The SmartMix calculator recommends achieving a full rate of 125%, and if the AutoAdjust is turned on (see top right of calculator), it will automatically set your mix to achieve that rate. So if you have five species in a mix, each would be seeded at 25% of its full rate.
The reason for 125% is based on trials Green Cover Seed has done. Berns explains that it’s been a good benchmark to shoot for when you have four to six different species in a mix. The greater the diversity in your mix, the higher you can push the full rate percent.
The reason for this is due to less competition between species, Berns explains. For instance, in a field of corn, the most competition to corn is another corn plant because they need the same nutrients and water, and they’re rooted at the same depth and have the same canopy height.
“Everything is the same, so that’s a very highly competitive environment,” he says. “If you’re doing just one thing, you wouldn’t necessarily want to do more than 100% or you start the law of diminishing returns.”
But when you start mixing things together that have different rooting depths, canopy heights and nutrient needs, it’s not as competitive of an environment. If you’re mixing a lot of warm- and cool-season species, Berns says you can get up to 150% full rate or higher because the cool-season crops won’t be growing aggressively when it’s hot, and once you have a frost the warm-season crops will die.
Another situation where the seeding rate can be pushed higher is when you’re grazing the mix, because those species are not likely to reach full maturity. On the other hand, if a grower is in a really dry environment or is interseeding into another crop, they may only seed at a rate of 75%.
To determine the ideal seeding rate for your farm, Berns recommends drilling your mix at different seeding rates in a field so you can see if there are any differences later. Seed one strip 25–30% higher, the next strip 25–30% lower, and the rest of the field at the recommended rate.
“The next year you may want to push your seeding rate a little higher, or if you didn’t see much of a difference, cheat back a little to save a little bit of money,” he says. “That’s how you learn, by just taking a little extra time to do those types of things.”
While AutoAdjust divides the full rate percentage evenly among each species to reach 125%, you can turn it off to adjust the rates manually.
If you’re a new cover crop user, Berns recommends leaving AutoAdjust on before you select your species, then making any changes after you see what the calculator recommends.
“Once you start having some experience and seeing what you’ve done on your own farm in the past, you can just leave that off and plug your own numbers in,” Berns says.
Start Early, Get Feedback
Berns says the most common mistake he sees farmers make with SmartMix is not asking for help. If you’re using the calculator and you’re not sure about your mix, you can leave some notes for Green Cover Seed (in Step 4) and then submit it.
“We’ll get back to them and make a recommendation, we can follow up with more questions or provide a shipping quote,” Berns says, adding that hitting the submit button is not a commitment to ordering seed. “We always follow up with everybody and we always review everything.”

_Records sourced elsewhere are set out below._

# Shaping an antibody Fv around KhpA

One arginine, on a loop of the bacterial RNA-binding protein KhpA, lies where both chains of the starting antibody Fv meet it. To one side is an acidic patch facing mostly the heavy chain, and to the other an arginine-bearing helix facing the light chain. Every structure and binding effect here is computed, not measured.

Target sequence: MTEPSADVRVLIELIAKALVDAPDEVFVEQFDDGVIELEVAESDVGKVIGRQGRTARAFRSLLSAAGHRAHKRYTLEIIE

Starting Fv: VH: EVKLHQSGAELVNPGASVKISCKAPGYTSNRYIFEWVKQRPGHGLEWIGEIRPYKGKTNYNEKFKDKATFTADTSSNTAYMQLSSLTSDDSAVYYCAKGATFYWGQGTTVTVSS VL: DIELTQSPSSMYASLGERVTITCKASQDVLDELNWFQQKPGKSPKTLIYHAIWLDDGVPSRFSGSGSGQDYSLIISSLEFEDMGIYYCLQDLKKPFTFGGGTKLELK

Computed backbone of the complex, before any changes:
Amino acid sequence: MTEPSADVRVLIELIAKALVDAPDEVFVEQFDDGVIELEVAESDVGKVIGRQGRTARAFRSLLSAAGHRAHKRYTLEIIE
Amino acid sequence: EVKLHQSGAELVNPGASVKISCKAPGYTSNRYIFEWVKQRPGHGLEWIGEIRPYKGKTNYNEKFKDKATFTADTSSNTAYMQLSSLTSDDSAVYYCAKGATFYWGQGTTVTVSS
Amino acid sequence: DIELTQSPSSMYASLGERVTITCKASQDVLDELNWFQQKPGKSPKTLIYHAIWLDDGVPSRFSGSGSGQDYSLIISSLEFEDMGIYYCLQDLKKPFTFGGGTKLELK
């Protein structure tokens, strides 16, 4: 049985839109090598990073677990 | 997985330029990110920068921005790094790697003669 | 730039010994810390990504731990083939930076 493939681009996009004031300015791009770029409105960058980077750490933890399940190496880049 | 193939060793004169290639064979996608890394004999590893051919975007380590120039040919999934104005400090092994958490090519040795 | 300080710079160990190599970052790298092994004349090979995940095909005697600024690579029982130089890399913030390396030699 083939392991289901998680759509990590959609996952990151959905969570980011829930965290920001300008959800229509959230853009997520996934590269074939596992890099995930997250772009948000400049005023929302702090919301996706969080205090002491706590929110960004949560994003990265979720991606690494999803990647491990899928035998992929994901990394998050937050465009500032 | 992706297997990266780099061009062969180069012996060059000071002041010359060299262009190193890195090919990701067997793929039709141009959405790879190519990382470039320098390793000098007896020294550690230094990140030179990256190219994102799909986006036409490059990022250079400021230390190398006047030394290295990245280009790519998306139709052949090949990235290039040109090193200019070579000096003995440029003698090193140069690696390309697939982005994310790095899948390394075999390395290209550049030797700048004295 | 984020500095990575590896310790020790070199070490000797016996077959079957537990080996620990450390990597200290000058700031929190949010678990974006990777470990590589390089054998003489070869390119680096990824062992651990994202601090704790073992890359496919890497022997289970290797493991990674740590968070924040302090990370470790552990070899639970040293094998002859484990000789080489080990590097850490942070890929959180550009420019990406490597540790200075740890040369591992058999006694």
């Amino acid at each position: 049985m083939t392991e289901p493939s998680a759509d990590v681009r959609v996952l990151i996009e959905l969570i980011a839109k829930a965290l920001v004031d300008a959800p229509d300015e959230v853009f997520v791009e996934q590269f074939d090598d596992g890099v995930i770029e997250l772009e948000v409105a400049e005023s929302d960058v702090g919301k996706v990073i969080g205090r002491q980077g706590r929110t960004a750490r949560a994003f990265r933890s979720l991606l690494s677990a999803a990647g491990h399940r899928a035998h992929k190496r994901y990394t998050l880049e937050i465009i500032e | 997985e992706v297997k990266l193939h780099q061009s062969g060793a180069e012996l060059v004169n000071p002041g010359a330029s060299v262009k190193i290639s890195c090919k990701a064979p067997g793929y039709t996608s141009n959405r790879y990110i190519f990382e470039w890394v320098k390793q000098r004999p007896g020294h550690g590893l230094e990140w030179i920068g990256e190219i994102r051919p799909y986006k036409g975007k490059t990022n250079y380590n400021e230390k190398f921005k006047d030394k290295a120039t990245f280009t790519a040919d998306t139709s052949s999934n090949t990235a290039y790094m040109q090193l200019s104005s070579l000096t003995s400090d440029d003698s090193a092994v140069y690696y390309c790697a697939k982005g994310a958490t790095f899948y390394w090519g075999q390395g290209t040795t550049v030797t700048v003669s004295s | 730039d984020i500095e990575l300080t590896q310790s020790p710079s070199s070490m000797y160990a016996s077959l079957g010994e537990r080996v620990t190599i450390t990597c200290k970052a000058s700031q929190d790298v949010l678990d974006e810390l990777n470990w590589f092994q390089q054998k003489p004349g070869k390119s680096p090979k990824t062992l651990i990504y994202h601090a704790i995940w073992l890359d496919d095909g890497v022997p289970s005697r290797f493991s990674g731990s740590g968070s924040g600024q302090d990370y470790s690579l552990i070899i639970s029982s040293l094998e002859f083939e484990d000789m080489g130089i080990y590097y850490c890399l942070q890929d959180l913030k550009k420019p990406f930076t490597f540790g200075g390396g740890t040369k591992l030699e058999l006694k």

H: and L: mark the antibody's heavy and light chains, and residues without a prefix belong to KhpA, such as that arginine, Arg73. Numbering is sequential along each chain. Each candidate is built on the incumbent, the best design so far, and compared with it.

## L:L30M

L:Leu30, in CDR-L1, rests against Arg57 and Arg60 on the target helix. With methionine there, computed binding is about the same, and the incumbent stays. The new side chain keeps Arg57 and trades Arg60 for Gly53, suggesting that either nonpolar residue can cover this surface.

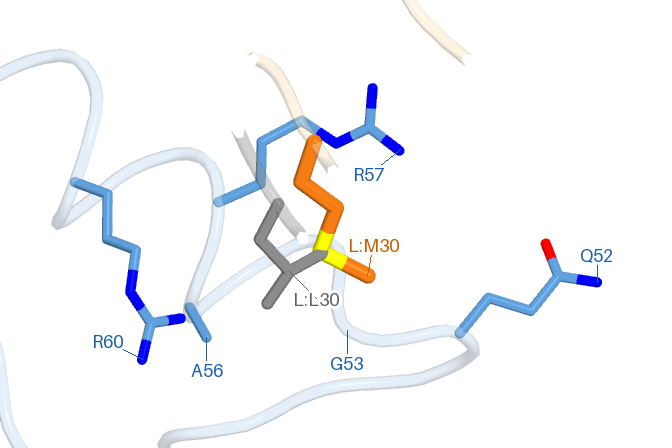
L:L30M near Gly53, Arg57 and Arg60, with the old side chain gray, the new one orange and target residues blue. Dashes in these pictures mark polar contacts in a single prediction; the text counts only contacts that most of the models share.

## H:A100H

He notes that with new SmartMix users, they may recommend substitutions or some changes to better achieve their goals while keeping the seed costs the same or lower.
Berns also recommends farmers start playing around with the calculator ahead of time to educate themselves on the different options and plan for what they’d like to do in the future.
Green Cover Seed is always trying to improve the tool, Berns says, and they plan to come out with some new features and updates periodically. He adds they always appreciate getting feedback from users and you can contact them with any suggestions or ideas you have.